The decals aren’t anything to write home about; there’s only a single marking option as stated on the box. Now, since this kit was procured second hand, and is pretty old, the decals aren’t in the best of shape. The clear parts of the film have yellowed, and these will have to be trimmed as closely as possible. Also, it wouldn’t surprise me to find they want to break up. I will likely hit them with some Testors Decal Bonder spray, which, at least for MPC Decals, is literally a new lease on life! That having been said, though, the decals ARE quite good. They are perfectly in register, and while the blue looks a bit pale, at least it’s not RAF-dark!

Overall, the decals aren’t as terrible as I thought they’d be. They’re even in register, if not a bit yellowed from age!


This kit can be summed up in one word. “WHY?” It’s a question, a statement and a cry for deliverance, all in one. Why was this plane ever designed and put into service? Why did someone think it was a good idea to kit it? Why do I do this kind of thing to myself? I mean, I excitedly chose this kit, heck I QUESTED for this kit. I knew it would suck, and it does. I knew it would be primitive and it is. It’s all the worst things about the French aviation and modelling industries, right? Then… Why? Why do I LOVE IT so much!

I think the answer is obvious. It’s so strange, so bad, so weird, that you can’t not love it. It’s like a plush centipede, or a sushi roll with ice cream on it, or any episode of the Jerry Springer show: it’s a train wreck and it can’t help but drawn you in. There’s an innate loveability to just being so out there that it’s clear you’re just being yourself. Maybe that’s something that the Amiot has in common with a lot of us?

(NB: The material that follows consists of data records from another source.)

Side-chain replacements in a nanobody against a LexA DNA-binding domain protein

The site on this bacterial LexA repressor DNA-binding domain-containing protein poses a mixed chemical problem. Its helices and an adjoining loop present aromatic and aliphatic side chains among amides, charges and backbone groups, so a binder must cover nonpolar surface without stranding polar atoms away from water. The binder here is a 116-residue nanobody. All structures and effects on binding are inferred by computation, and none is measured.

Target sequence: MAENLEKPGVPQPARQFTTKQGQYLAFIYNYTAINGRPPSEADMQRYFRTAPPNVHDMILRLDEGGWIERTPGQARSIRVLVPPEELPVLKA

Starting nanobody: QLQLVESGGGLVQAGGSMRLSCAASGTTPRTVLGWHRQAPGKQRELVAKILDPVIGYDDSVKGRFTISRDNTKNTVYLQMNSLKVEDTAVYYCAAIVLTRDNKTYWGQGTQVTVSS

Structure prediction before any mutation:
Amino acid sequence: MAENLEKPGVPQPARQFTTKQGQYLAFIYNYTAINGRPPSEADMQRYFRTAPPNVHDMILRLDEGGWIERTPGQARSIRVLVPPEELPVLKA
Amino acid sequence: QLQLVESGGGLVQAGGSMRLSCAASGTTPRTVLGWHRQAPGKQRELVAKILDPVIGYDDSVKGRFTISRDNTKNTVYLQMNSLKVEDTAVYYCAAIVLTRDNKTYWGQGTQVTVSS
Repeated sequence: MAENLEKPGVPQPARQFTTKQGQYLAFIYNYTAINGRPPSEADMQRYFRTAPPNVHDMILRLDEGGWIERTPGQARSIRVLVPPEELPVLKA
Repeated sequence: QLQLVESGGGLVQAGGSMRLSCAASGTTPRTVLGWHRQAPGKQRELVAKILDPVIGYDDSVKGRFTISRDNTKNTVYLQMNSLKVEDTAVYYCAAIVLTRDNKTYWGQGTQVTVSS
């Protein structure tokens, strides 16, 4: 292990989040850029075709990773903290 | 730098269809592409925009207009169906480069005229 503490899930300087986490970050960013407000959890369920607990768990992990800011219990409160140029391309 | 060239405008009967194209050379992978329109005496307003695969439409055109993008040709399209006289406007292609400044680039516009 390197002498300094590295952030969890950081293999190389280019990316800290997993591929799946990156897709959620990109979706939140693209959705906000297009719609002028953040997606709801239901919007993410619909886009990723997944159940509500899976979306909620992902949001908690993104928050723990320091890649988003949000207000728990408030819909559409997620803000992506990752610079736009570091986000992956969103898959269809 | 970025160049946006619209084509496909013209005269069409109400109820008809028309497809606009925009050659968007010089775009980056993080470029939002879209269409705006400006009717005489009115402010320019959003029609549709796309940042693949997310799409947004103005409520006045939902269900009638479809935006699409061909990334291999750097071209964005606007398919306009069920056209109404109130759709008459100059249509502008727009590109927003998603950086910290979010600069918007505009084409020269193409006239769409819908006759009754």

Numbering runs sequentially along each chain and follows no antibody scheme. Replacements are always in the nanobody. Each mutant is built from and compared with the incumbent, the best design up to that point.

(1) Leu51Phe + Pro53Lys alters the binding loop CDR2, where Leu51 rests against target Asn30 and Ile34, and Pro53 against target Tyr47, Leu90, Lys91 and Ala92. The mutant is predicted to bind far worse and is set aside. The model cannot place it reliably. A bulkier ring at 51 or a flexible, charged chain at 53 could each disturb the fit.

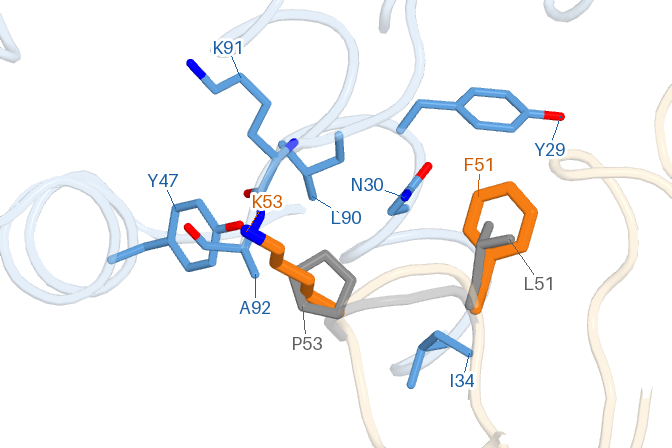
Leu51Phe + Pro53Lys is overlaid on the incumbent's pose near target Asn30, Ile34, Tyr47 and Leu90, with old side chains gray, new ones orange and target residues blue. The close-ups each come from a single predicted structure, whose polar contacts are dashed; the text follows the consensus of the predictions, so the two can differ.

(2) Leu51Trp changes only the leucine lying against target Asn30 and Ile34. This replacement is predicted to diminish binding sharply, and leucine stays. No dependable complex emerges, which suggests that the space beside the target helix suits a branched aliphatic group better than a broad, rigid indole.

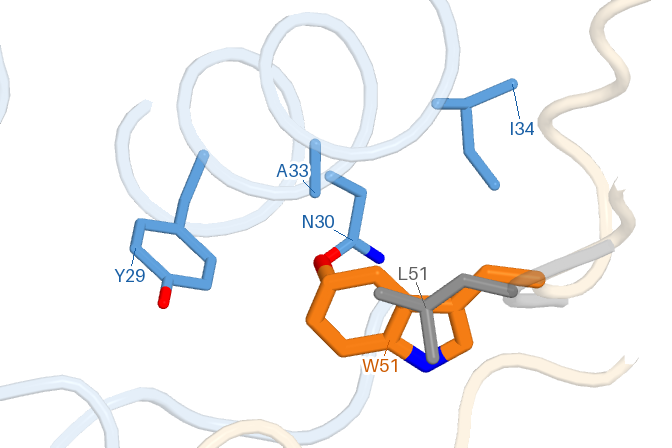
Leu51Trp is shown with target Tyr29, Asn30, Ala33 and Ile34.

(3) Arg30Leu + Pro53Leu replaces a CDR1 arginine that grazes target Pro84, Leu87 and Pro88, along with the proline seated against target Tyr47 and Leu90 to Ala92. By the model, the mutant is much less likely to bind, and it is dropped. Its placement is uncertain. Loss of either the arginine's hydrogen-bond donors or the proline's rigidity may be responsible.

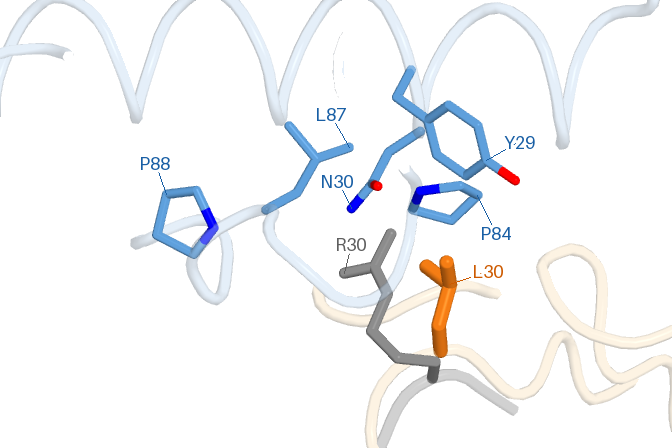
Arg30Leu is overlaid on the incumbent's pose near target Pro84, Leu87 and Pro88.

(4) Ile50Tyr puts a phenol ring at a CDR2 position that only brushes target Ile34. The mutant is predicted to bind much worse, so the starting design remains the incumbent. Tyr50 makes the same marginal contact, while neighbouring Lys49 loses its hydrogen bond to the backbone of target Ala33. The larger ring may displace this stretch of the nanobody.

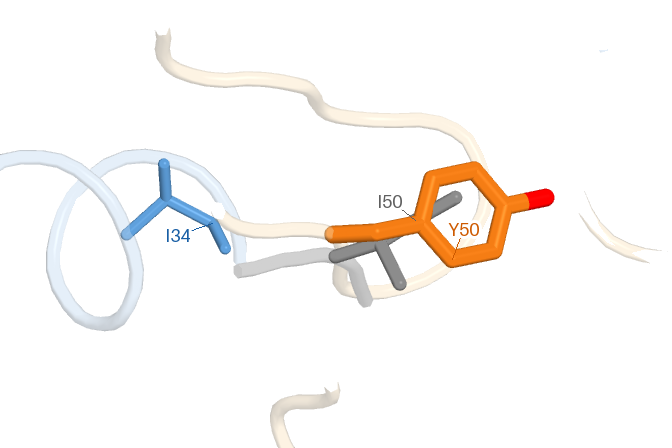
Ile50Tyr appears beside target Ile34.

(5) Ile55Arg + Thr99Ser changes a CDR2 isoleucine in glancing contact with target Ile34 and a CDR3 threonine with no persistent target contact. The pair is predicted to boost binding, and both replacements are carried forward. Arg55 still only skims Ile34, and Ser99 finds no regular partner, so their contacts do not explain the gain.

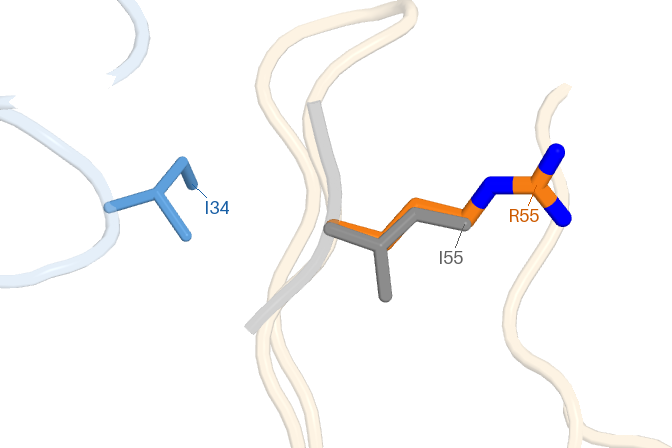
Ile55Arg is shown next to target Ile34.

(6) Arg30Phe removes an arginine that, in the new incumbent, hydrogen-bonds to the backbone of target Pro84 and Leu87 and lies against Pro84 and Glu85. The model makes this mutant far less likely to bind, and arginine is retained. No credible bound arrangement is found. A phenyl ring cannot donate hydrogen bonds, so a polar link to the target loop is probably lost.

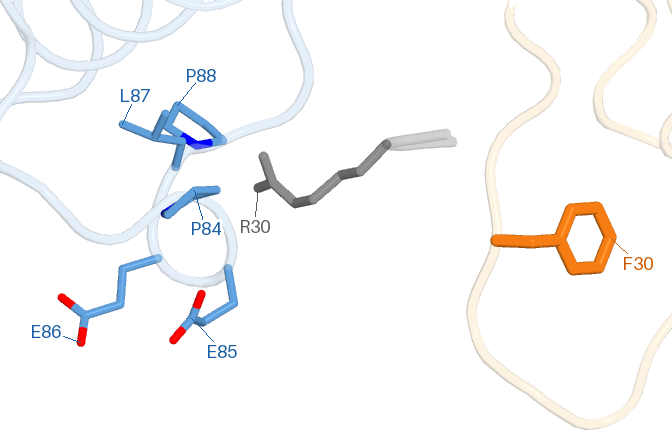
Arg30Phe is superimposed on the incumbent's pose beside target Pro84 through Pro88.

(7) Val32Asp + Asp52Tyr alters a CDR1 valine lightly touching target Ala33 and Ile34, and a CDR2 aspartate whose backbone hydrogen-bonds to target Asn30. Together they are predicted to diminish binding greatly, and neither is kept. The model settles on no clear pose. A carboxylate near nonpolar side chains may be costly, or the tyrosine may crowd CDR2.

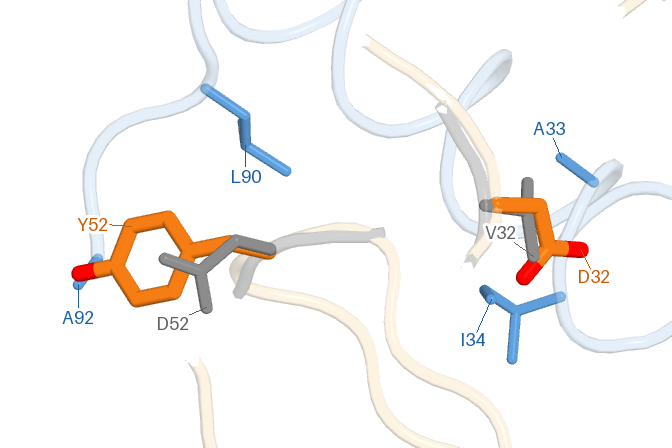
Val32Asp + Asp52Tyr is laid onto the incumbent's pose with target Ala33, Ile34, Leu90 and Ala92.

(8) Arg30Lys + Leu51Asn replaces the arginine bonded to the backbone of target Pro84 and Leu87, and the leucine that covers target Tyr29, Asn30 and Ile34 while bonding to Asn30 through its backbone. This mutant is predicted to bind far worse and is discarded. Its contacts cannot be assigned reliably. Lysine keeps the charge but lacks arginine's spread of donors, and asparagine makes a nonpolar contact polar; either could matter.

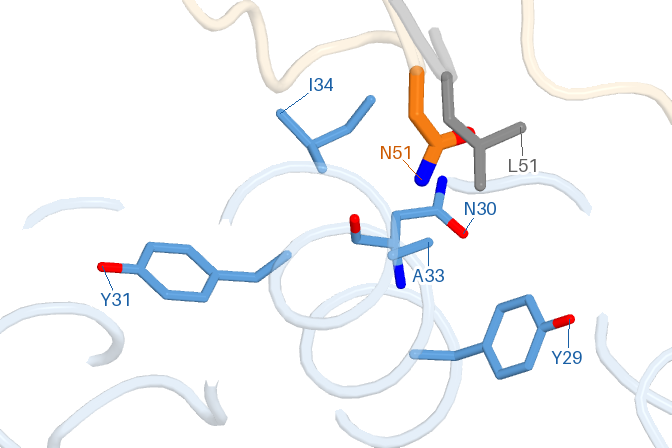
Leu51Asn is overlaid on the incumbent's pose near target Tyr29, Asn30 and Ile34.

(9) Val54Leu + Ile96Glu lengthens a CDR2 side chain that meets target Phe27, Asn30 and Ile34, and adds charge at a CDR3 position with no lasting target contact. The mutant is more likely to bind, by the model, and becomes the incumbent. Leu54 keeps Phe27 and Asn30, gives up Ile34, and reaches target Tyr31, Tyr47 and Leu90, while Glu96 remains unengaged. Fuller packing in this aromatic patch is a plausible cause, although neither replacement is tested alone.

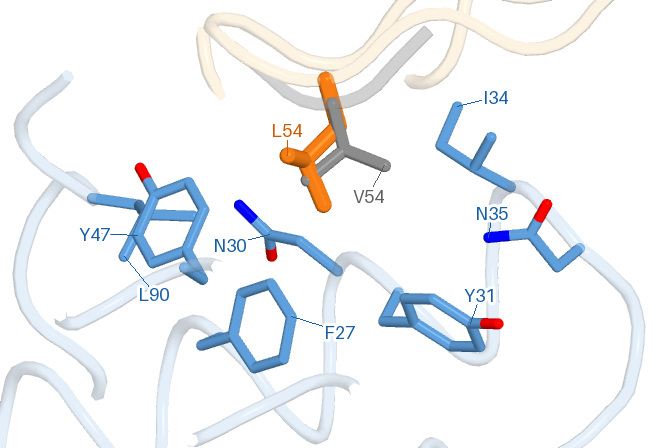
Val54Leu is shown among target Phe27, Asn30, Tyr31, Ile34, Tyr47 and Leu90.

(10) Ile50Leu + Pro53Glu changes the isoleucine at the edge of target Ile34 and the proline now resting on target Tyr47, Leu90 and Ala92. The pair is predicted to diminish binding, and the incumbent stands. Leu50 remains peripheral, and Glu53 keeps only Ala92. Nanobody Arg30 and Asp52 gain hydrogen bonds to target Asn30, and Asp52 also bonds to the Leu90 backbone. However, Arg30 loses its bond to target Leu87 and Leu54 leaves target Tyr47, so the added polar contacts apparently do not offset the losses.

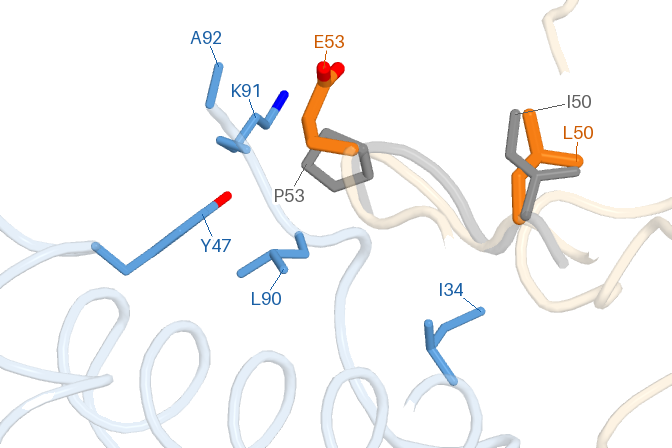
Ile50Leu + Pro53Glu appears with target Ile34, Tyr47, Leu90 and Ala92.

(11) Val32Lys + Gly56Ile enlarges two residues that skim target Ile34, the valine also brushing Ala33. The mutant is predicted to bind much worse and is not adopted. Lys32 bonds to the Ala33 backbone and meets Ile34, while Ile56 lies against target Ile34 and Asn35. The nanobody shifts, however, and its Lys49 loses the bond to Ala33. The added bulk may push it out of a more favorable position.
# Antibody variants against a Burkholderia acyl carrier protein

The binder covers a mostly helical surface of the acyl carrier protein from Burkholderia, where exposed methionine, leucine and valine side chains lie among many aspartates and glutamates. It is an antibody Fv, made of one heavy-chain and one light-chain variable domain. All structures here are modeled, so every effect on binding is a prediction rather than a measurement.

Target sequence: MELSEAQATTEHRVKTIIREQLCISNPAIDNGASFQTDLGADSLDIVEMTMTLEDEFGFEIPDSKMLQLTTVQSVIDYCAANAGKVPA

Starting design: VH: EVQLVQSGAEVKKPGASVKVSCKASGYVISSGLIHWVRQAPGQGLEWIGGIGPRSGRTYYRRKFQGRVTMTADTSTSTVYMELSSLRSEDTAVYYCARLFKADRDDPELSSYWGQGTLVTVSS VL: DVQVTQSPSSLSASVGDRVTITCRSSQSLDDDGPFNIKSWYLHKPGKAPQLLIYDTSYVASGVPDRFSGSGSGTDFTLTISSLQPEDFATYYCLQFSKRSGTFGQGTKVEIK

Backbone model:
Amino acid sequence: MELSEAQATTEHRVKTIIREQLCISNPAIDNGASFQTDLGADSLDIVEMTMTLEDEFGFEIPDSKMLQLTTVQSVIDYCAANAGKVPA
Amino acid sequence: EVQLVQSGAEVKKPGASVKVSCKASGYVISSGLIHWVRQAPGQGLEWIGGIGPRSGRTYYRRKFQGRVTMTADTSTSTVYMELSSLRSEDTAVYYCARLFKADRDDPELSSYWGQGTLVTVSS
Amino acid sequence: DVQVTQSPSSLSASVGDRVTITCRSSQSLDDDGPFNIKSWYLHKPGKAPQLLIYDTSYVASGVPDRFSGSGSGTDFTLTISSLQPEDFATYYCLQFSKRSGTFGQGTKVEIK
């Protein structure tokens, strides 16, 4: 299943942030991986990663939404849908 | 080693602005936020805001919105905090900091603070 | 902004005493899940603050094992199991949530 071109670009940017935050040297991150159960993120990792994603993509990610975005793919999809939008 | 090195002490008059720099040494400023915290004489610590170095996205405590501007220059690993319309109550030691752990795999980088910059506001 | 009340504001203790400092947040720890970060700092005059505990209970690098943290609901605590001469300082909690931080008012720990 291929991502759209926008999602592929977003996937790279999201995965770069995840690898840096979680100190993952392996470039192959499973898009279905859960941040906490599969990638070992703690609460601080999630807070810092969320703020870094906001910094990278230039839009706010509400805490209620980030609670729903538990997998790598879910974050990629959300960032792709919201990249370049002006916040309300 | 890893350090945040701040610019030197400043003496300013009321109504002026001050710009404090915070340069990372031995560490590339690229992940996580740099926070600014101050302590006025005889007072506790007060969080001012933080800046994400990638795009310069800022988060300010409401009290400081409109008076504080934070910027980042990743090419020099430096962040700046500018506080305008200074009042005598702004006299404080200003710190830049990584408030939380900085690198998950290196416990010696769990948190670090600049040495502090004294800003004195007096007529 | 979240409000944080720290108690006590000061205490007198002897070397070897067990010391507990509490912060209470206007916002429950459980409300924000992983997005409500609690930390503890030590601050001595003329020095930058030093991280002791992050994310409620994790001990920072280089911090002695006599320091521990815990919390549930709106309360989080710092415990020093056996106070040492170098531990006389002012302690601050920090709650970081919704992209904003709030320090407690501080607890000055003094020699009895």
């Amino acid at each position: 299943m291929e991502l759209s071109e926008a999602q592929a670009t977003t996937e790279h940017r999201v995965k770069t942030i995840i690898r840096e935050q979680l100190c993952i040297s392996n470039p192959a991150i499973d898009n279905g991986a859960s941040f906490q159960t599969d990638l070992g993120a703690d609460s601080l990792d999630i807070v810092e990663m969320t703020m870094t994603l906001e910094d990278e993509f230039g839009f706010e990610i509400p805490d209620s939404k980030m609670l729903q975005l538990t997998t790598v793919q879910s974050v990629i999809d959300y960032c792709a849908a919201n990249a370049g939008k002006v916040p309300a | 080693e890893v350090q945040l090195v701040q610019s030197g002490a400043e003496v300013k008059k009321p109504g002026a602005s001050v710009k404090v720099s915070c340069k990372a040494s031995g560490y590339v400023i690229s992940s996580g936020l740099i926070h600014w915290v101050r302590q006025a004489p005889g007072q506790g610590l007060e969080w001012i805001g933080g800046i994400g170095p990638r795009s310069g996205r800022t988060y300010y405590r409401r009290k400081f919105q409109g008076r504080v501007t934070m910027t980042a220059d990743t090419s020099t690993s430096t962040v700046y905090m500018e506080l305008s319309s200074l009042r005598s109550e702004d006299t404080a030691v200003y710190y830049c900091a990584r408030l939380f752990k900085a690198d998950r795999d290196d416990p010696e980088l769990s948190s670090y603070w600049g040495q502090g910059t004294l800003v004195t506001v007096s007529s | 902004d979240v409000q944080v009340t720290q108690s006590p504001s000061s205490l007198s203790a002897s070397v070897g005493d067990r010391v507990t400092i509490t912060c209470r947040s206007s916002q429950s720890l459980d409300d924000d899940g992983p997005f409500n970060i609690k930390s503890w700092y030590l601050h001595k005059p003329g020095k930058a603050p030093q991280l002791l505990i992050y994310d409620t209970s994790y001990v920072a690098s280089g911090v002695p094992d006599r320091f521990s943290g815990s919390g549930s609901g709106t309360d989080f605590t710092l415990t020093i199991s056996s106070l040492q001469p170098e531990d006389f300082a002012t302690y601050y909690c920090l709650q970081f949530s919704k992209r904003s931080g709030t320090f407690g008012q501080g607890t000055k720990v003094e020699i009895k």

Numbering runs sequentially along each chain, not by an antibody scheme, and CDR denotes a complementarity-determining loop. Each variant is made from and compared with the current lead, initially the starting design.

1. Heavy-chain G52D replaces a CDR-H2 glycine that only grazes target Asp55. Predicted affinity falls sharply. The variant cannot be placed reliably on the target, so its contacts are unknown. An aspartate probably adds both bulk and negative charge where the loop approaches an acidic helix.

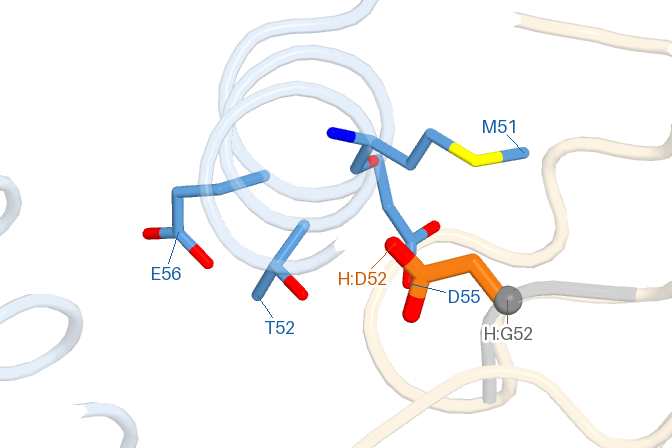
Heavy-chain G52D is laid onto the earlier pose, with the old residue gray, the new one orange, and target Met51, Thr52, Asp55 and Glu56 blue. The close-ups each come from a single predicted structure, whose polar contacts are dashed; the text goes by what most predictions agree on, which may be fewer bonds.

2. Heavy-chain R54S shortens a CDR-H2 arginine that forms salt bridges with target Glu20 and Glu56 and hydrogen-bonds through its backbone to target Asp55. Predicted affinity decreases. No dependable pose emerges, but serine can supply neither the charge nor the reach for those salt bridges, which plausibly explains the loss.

As a kit, though, I can’t recommend this for beginners. It’s going to frustrate those without a lot of patience and/or experience, and it’s going to take a tonne of work to make this beast even half-presentable. It is, though, perfect as a trainer for total novices. If you want to teach basics like gluing and sanding, and you don’t want to waste a good Frog or Farpro kit, then this one will fit the bill. Most people won’t feel badly about ruining it for that purpose, I suppose. I, personally, am obviously not going to do that, mind you.

For anyone who is a fan of that awkward period of aviation’s evolution between the wars, though, this kit is a good one to have. It makes an excellent comparison with its contemporaries and serves to show just how fast things change in the crucible of global conflict! Also, it’s one of those great kit that’s going to make people stop and look and say “What the what is THAT??”, and for that alone it’s worth having!